▶ **PROBLEM REQUIREMENTS**
Output the data word for word, dropping every image.

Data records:
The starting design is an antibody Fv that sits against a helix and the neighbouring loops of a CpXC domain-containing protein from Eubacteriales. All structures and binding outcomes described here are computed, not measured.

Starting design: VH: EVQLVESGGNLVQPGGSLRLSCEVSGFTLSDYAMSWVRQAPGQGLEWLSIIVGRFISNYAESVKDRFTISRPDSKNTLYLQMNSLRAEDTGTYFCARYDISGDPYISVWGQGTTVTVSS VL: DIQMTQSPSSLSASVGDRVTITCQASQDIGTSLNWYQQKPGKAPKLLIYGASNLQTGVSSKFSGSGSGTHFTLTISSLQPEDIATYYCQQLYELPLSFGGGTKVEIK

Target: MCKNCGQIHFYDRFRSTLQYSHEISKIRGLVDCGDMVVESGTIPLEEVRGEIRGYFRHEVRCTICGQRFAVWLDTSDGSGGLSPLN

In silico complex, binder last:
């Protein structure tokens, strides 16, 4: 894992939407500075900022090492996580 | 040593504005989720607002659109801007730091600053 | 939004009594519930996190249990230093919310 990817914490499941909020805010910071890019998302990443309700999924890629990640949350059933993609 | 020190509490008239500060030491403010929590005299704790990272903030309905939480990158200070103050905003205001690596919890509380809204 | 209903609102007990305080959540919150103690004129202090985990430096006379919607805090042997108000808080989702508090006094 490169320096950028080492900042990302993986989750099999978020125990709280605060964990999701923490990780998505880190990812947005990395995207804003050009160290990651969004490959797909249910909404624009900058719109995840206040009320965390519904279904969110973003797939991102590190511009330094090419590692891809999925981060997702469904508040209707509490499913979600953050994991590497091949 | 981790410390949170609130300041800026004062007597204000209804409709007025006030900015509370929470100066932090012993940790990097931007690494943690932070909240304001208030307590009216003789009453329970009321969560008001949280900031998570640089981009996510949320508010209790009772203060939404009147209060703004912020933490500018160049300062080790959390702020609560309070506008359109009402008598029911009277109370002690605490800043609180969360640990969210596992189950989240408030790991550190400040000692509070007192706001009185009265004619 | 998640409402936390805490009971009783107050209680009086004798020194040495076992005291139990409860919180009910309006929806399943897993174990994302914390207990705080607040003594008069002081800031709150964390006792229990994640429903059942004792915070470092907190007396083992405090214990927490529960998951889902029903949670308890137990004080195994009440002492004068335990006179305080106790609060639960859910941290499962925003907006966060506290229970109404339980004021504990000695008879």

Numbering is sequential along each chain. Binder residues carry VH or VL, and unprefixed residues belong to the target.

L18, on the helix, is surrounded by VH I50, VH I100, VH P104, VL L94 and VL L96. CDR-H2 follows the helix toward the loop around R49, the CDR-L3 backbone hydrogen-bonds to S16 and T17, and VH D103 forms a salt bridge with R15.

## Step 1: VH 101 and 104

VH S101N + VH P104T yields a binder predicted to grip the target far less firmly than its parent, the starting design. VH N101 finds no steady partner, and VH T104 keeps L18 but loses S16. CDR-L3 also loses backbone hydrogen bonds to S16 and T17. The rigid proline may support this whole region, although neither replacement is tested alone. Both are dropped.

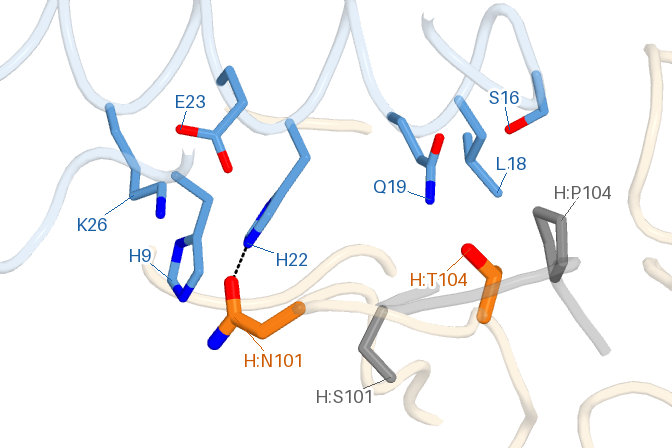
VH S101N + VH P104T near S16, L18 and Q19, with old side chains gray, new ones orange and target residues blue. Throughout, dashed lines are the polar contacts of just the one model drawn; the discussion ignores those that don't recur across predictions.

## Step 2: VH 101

▶ **EXPECTED OUTPUT**
The starting design is an antibody Fv that sits against a helix and the neighbouring loops of a CpXC domain-containing protein from Eubacteriales. All structures and binding outcomes described here are computed, not measured.

Starting design: VH: EVQLVESGGNLVQPGGSLRLSCEVSGFTLSDYAMSWVRQAPGQGLEWLSIIVGRFISNYAESVKDRFTISRPDSKNTLYLQMNSLRAEDTGTYFCARYDISGDPYISVWGQGTTVTVSS VL: DIQMTQSPSSLSASVGDRVTITCQASQDIGTSLNWYQQKPGKAPKLLIYGASNLQTGVSSKFSGSGSGTHFTLTISSLQPEDIATYYCQQLYELPLSFGGGTKVEIK

Target: MCKNCGQIHFYDRFRSTLQYSHEISKIRGLVDCGDMVVESGTIPLEEVRGEIRGYFRHEVRCTICGQRFAVWLDTSDGSGGLSPLN

In silico complex, binder last:
């Protein structure tokens, strides 16, 4: 894992939407500075900022090492996580 | 040593504005989720607002659109801007730091600053 | 939004009594519930996190249990230093919310 990817914490499941909020805010910071890019998302990443309700999924890629990640949350059933993609 | 020190509490008239500060030491403010929590005299704790990272903030309905939480990158200070103050905003205001690596919890509380809204 | 209903609102007990305080959540919150103690004129202090985990430096006379919607805090042997108000808080989702508090006094 490169320096950028080492900042990302993986989750099999978020125990709280605060964990999701923490990780998505880190990812947005990395995207804003050009160290990651969004490959797909249910909404624009900058719109995840206040009320965390519904279904969110973003797939991102590190511009330094090419590692891809999925981060997702469904508040209707509490499913979600953050994991590497091949 | 981790410390949170609130300041800026004062007597204000209804409709007025006030900015509370929470100066932090012993940790990097931007690494943690932070909240304001208030307590009216003789009453329970009321969560008001949280900031998570640089981009996510949320508010209790009772203060939404009147209060703004912020933490500018160049300062080790959390702020609560309070506008359109009402008598029911009277109370002690605490800043609180969360640990969210596992189950989240408030790991550190400040000692509070007192706001009185009265004619 | 998640409402936390805490009971009783107050209680009086004798020194040495076992005291139990409860919180009910309006929806399943897993174990994302914390207990705080607040003594008069002081800031709150964390006792229990994640429903059942004792915070470092907190007396083992405090214990927490529960998951889902029903949670308890137990004080195994009440002492004068335990006179305080106790609060639960859910941290499962925003907006966060506290229970109404339980004021504990000695008879």

Numbering is sequential along each chain. Binder residues carry VH or VL, and unprefixed residues belong to the target.

L18, on the helix, is surrounded by VH I50, VH I100, VH P104, VL L94 and VL L96. CDR-H2 follows the helix toward the loop around R49, the CDR-L3 backbone hydrogen-bonds to S16 and T17, and VH D103 forms a salt bridge with R15.

## Step 1: VH 101 and 104

VH S101N + VH P104T yields a binder predicted to grip the target far less firmly than its parent, the starting design. VH N101 finds no steady partner, and VH T104 keeps L18 but loses S16. CDR-L3 also loses backbone hydrogen bonds to S16 and T17. The rigid proline may support this whole region, although neither replacement is tested alone. Both are dropped.

VH S101N + VH P104T near S16, L18 and Q19, with old side chains gray, new ones orange and target residues blue. Throughout, dashed lines are the polar contacts of just the one model drawn; the discussion ignores those that don't recur across predictions.

## Step 2: VH 101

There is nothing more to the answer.